## Your assignment
Write out the entire listing below exactly, with the pictures left out.

## Record excerpts
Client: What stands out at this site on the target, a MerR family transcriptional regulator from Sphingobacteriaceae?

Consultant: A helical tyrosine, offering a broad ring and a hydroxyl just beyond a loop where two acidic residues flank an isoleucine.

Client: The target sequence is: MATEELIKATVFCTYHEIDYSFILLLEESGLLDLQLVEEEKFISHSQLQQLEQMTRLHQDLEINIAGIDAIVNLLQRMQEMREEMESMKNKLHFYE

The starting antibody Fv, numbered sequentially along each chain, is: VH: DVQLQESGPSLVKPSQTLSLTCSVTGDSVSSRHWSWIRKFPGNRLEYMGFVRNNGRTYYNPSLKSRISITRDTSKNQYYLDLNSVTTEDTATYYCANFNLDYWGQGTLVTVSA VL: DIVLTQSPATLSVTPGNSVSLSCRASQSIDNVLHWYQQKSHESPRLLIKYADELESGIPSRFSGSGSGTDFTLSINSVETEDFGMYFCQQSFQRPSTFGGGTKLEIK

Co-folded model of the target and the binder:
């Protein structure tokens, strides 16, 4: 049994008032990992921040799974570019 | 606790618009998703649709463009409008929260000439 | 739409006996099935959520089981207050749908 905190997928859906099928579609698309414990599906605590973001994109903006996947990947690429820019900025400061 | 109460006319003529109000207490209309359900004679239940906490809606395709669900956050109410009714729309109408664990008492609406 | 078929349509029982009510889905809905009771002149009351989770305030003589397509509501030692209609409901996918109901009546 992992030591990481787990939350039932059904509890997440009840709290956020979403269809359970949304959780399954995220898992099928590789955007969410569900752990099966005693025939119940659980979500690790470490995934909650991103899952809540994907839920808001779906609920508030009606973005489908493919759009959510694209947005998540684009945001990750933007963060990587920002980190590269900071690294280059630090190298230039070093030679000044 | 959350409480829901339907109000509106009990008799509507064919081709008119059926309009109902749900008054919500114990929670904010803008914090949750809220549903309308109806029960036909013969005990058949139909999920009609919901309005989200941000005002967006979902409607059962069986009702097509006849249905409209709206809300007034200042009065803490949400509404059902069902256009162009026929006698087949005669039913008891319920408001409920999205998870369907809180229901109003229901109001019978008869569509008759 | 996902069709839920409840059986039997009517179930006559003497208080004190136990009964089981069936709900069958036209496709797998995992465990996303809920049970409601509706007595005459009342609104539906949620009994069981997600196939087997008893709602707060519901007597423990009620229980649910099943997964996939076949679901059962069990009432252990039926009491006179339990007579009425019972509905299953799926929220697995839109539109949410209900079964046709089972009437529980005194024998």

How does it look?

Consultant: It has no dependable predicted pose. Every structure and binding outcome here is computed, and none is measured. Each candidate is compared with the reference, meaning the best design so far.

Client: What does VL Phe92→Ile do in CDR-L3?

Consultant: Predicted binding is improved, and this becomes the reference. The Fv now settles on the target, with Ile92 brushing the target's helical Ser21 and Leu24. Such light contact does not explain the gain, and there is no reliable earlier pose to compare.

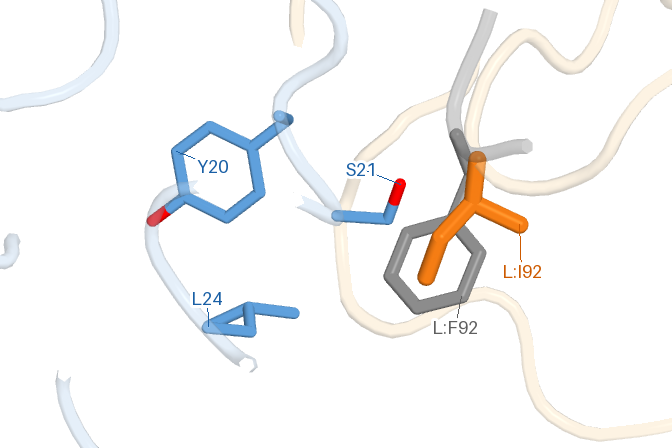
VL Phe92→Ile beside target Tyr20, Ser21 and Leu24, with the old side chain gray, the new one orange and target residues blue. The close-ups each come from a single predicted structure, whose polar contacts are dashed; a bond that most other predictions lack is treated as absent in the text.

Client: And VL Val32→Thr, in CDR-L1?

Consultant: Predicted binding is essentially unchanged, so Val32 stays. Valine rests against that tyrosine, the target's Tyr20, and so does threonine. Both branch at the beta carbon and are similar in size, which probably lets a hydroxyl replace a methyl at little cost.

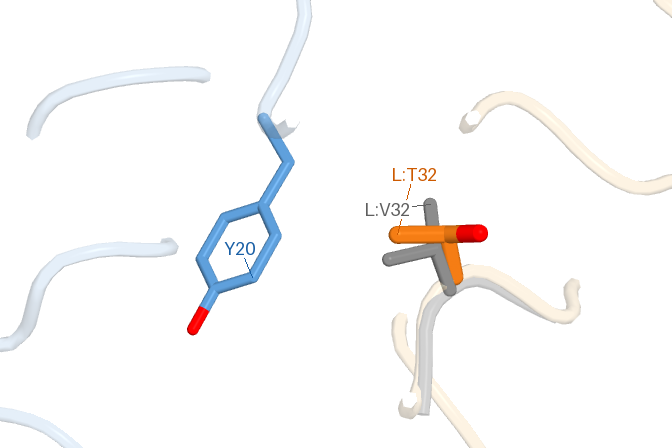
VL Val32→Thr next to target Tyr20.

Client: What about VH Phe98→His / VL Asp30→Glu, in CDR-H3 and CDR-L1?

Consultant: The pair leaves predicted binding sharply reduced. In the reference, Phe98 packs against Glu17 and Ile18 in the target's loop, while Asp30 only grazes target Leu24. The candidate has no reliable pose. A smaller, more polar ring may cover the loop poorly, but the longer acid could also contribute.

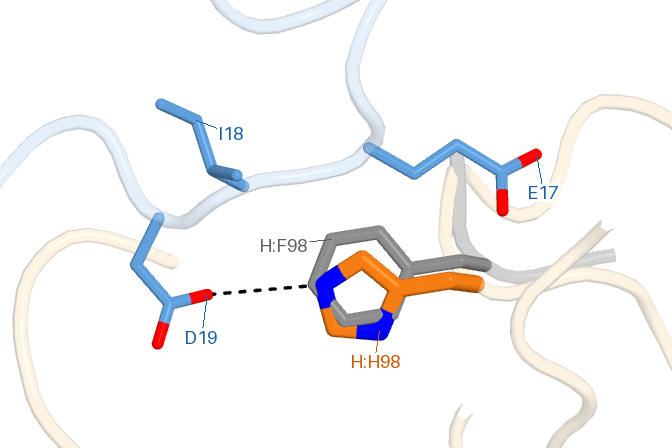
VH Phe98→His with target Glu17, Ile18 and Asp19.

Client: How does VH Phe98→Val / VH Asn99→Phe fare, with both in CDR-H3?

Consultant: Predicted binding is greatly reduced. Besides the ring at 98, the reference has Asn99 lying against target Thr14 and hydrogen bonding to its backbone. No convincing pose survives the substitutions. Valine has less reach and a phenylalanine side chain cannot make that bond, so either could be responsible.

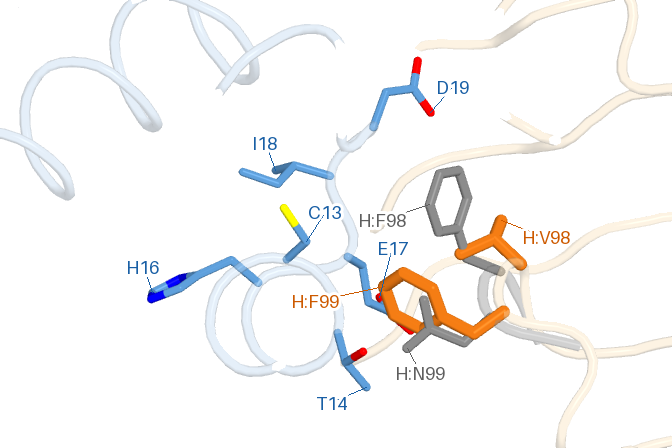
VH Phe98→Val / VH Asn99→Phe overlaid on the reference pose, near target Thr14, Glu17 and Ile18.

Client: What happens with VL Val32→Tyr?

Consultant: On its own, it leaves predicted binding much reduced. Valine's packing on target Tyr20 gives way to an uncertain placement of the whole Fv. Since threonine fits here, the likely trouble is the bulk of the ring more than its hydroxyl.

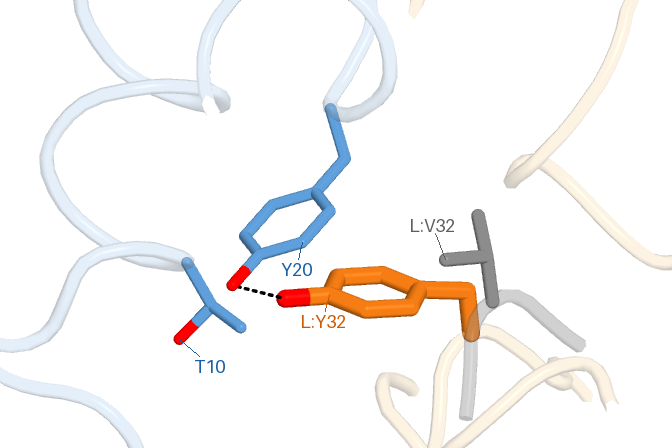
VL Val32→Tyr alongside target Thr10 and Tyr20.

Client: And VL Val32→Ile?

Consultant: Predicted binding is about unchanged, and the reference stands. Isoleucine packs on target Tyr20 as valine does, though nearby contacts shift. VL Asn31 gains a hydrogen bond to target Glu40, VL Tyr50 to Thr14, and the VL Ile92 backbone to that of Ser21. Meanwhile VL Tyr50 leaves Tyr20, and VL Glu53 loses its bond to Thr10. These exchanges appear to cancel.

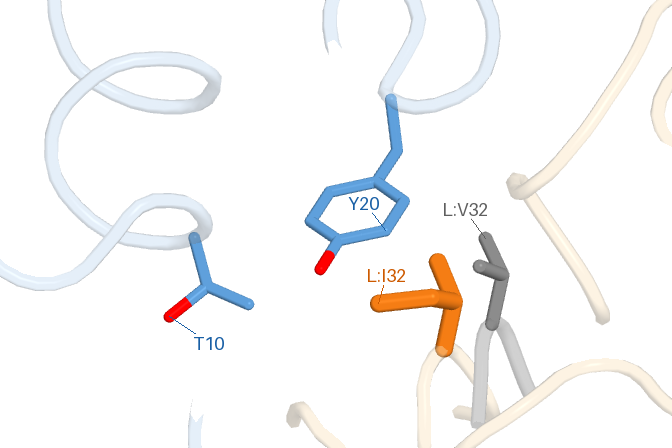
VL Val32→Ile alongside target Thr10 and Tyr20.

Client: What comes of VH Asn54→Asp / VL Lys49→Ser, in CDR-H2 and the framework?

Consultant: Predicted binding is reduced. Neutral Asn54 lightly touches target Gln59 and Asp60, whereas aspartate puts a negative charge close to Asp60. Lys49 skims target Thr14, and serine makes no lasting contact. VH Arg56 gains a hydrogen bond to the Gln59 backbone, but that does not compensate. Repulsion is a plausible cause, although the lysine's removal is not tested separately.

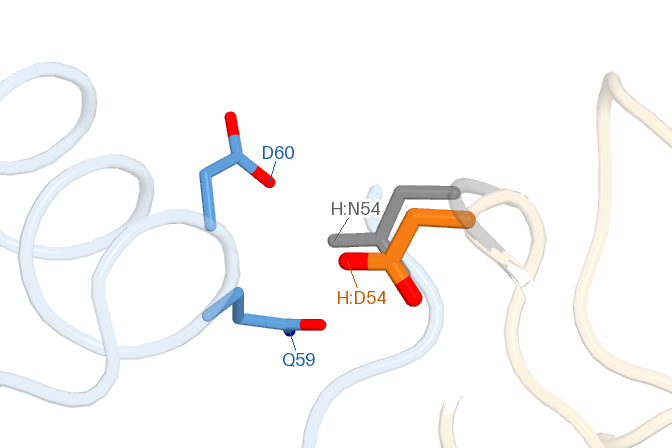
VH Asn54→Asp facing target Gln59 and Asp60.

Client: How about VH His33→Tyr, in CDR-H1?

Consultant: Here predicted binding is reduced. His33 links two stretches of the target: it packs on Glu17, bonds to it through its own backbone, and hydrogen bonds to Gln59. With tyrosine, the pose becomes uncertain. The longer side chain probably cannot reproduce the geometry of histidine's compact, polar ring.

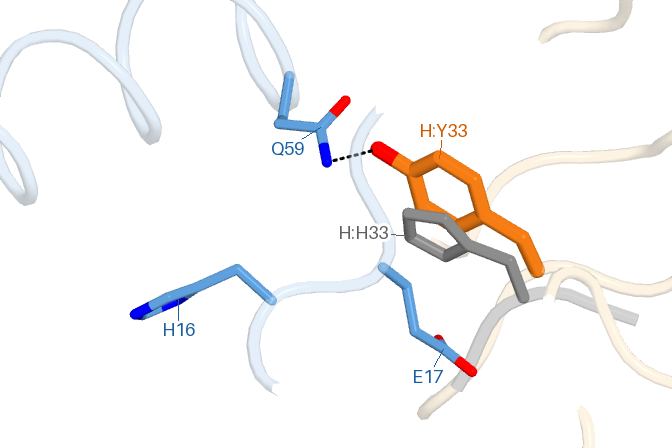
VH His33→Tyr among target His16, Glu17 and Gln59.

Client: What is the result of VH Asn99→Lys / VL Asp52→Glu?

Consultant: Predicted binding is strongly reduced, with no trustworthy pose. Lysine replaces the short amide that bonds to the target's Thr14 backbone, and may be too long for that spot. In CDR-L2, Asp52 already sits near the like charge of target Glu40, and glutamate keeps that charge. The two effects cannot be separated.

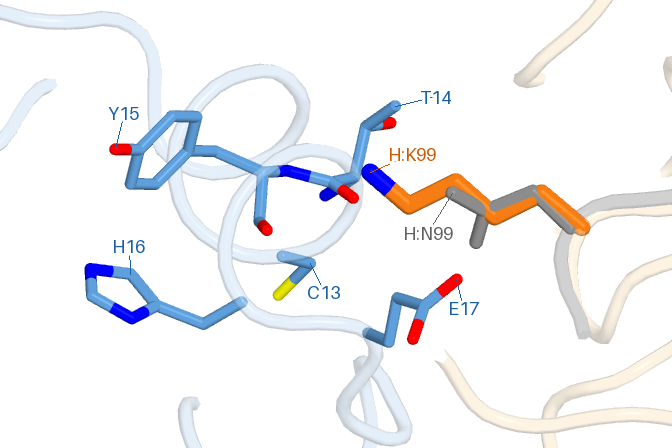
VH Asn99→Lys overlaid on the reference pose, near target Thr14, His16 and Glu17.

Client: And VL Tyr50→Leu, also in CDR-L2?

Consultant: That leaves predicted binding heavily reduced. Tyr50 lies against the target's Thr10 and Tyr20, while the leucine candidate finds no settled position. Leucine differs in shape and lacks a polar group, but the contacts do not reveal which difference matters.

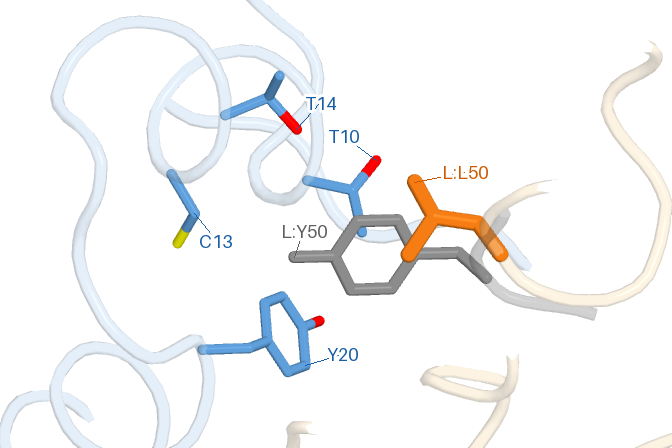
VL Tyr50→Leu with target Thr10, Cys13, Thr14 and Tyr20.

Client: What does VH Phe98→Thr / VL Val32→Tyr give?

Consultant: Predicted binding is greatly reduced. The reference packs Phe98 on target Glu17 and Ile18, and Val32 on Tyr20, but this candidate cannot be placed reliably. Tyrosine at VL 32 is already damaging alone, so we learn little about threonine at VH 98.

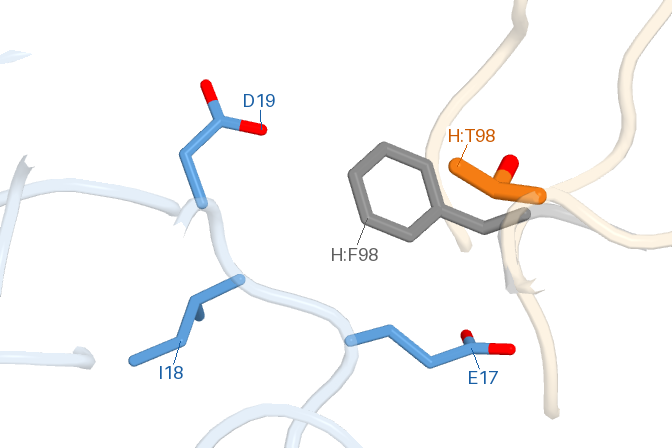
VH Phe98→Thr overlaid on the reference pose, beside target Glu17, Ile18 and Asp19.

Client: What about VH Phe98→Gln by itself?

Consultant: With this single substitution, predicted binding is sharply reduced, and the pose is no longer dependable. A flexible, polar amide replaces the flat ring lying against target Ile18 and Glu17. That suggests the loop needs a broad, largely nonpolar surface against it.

## Answer area
Client: What stands out at this site on the target, a MerR family transcriptional regulator from Sphingobacteriaceae?

Consultant: A helical tyrosine, offering a broad ring and a hydroxyl just beyond a loop where two acidic residues flank an isoleucine.

Client: The target sequence is: MATEELIKATVFCTYHEIDYSFILLLEESGLLDLQLVEEEKFISHSQLQQLEQMTRLHQDLEINIAGIDAIVNLLQRMQEMREEMESMKNKLHFYE

The starting antibody Fv, numbered sequentially along each chain, is: VH: DVQLQESGPSLVKPSQTLSLTCSVTGDSVSSRHWSWIRKFPGNRLEYMGFVRNNGRTYYNPSLKSRISITRDTSKNQYYLDLNSVTTEDTATYYCANFNLDYWGQGTLVTVSA VL: DIVLTQSPATLSVTPGNSVSLSCRASQSIDNVLHWYQQKSHESPRLLIKYADELESGIPSRFSGSGSGTDFTLSINSVETEDFGMYFCQQSFQRPSTFGGGTKLEIK

Co-folded model of the target and the binder:
């Protein structure tokens, strides 16, 4: 049994008032990992921040799974570019 | 606790618009998703649709463009409008929260000439 | 739409006996099935959520089981207050749908 905190997928859906099928579609698309414990599906605590973001994109903006996947990947690429820019900025400061 | 109460006319003529109000207490209309359900004679239940906490809606395709669900956050109410009714729309109408664990008492609406 | 078929349509029982009510889905809905009771002149009351989770305030003589397509509501030692209609409901996918109901009546 992992030591990481787990939350039932059904509890997440009840709290956020979403269809359970949304959780399954995220898992099928590789955007969410569900752990099966005693025939119940659980979500690790470490995934909650991103899952809540994907839920808001779906609920508030009606973005489908493919759009959510694209947005998540684009945001990750933007963060990587920002980190590269900071690294280059630090190298230039070093030679000044 | 959350409480829901339907109000509106009990008799509507064919081709008119059926309009109902749900008054919500114990929670904010803008914090949750809220549903309308109806029960036909013969005990058949139909999920009609919901309005989200941000005002967006979902409607059962069986009702097509006849249905409209709206809300007034200042009065803490949400509404059902069902256009162009026929006698087949005669039913008891319920408001409920999205998870369907809180229901109003229901109001019978008869569509008759 | 996902069709839920409840059986039997009517179930006559003497208080004190136990009964089981069936709900069958036209496709797998995992465990996303809920049970409601509706007595005459009342609104539906949620009994069981997600196939087997008893709602707060519901007597423990009620229980649910099943997964996939076949679901059962069990009432252990039926009491006179339990007579009425019972509905299953799926929220697995839109539109949410209900079964046709089972009437529980005194024998």

How does it look?

Consultant: It has no dependable predicted pose. Every structure and binding outcome here is computed, and none is measured. Each candidate is compared with the reference, meaning the best design so far.

Client: What does VL Phe92→Ile do in CDR-L3?

Consultant: Predicted binding is improved, and this becomes the reference. The Fv now settles on the target, with Ile92 brushing the target's helical Ser21 and Leu24. Such light contact does not explain the gain, and there is no reliable earlier pose to compare.

VL Phe92→Ile beside target Tyr20, Ser21 and Leu24, with the old side chain gray, the new one orange and target residues blue. The close-ups each come from a single predicted structure, whose polar contacts are dashed; a bond that most other predictions lack is treated as absent in the text.

Client: And VL Val32→Thr, in CDR-L1?

Consultant: Predicted binding is essentially unchanged, so Val32 stays. Valine rests against that tyrosine, the target's Tyr20, and so does threonine. Both branch at the beta carbon and are similar in size, which probably lets a hydroxyl replace a methyl at little cost.

VL Val32→Thr next to target Tyr20.

Client: What about VH Phe98→His / VL Asp30→Glu, in CDR-H3 and CDR-L1?

Consultant: The pair leaves predicted binding sharply reduced. In the reference, Phe98 packs against Glu17 and Ile18 in the target's loop, while Asp30 only grazes target Leu24. The candidate has no reliable pose. A smaller, more polar ring may cover the loop poorly, but the longer acid could also contribute.

VH Phe98→His with target Glu17, Ile18 and Asp19.

Client: How does VH Phe98→Val / VH Asn99→Phe fare, with both in CDR-H3?

Consultant: Predicted binding is greatly reduced. Besides the ring at 98, the reference has Asn99 lying against target Thr14 and hydrogen bonding to its backbone. No convincing pose survives the substitutions. Valine has less reach and a phenylalanine side chain cannot make that bond, so either could be responsible.

VH Phe98→Val / VH Asn99→Phe overlaid on the reference pose, near target Thr14, Glu17 and Ile18.

Client: What happens with VL Val32→Tyr?

Consultant: On its own, it leaves predicted binding much reduced. Valine's packing on target Tyr20 gives way to an uncertain placement of the whole Fv. Since threonine fits here, the likely trouble is the bulk of the ring more than its hydroxyl.

VL Val32→Tyr alongside target Thr10 and Tyr20.

Client: And VL Val32→Ile?

Consultant: Predicted binding is about unchanged, and the reference stands. Isoleucine packs on target Tyr20 as valine does, though nearby contacts shift. VL Asn31 gains a hydrogen bond to target Glu40, VL Tyr50 to Thr14, and the VL Ile92 backbone to that of Ser21. Meanwhile VL Tyr50 leaves Tyr20, and VL Glu53 loses its bond to Thr10. These exchanges appear to cancel.

VL Val32→Ile alongside target Thr10 and Tyr20.

Client: What comes of VH Asn54→Asp / VL Lys49→Ser, in CDR-H2 and the framework?

Consultant: Predicted binding is reduced. Neutral Asn54 lightly touches target Gln59 and Asp60, whereas aspartate puts a negative charge close to Asp60. Lys49 skims target Thr14, and serine makes no lasting contact. VH Arg56 gains a hydrogen bond to the Gln59 backbone, but that does not compensate. Repulsion is a plausible cause, although the lysine's removal is not tested separately.

VH Asn54→Asp facing target Gln59 and Asp60.

Client: How about VH His33→Tyr, in CDR-H1?

Consultant: Here predicted binding is reduced. His33 links two stretches of the target: it packs on Glu17, bonds to it through its own backbone, and hydrogen bonds to Gln59. With tyrosine, the pose becomes uncertain. The longer side chain probably cannot reproduce the geometry of histidine's compact, polar ring.

VH His33→Tyr among target His16, Glu17 and Gln59.

Client: What is the result of VH Asn99→Lys / VL Asp52→Glu?

Consultant: Predicted binding is strongly reduced, with no trustworthy pose. Lysine replaces the short amide that bonds to the target's Thr14 backbone, and may be too long for that spot. In CDR-L2, Asp52 already sits near the like charge of target Glu40, and glutamate keeps that charge. The two effects cannot be separated.

VH Asn99→Lys overlaid on the reference pose, near target Thr14, His16 and Glu17.

Client: And VL Tyr50→Leu, also in CDR-L2?

Consultant: That leaves predicted binding heavily reduced. Tyr50 lies against the target's Thr10 and Tyr20, while the leucine candidate finds no settled position. Leucine differs in shape and lacks a polar group, but the contacts do not reveal which difference matters.

VL Tyr50→Leu with target Thr10, Cys13, Thr14 and Tyr20.

Client: What does VH Phe98→Thr / VL Val32→Tyr give?

Consultant: Predicted binding is greatly reduced. The reference packs Phe98 on target Glu17 and Ile18, and Val32 on Tyr20, but this candidate cannot be placed reliably. Tyrosine at VL 32 is already damaging alone, so we learn little about threonine at VH 98.

VH Phe98→Thr overlaid on the reference pose, beside target Glu17, Ile18 and Asp19.

Client: What about VH Phe98→Gln by itself?

Consultant: With this single substitution, predicted binding is sharply reduced, and the pose is no longer dependable. A flexible, polar amide replaces the flat ring lying against target Ile18 and Glu17. That suggests the loop needs a broad, largely nonpolar surface against it.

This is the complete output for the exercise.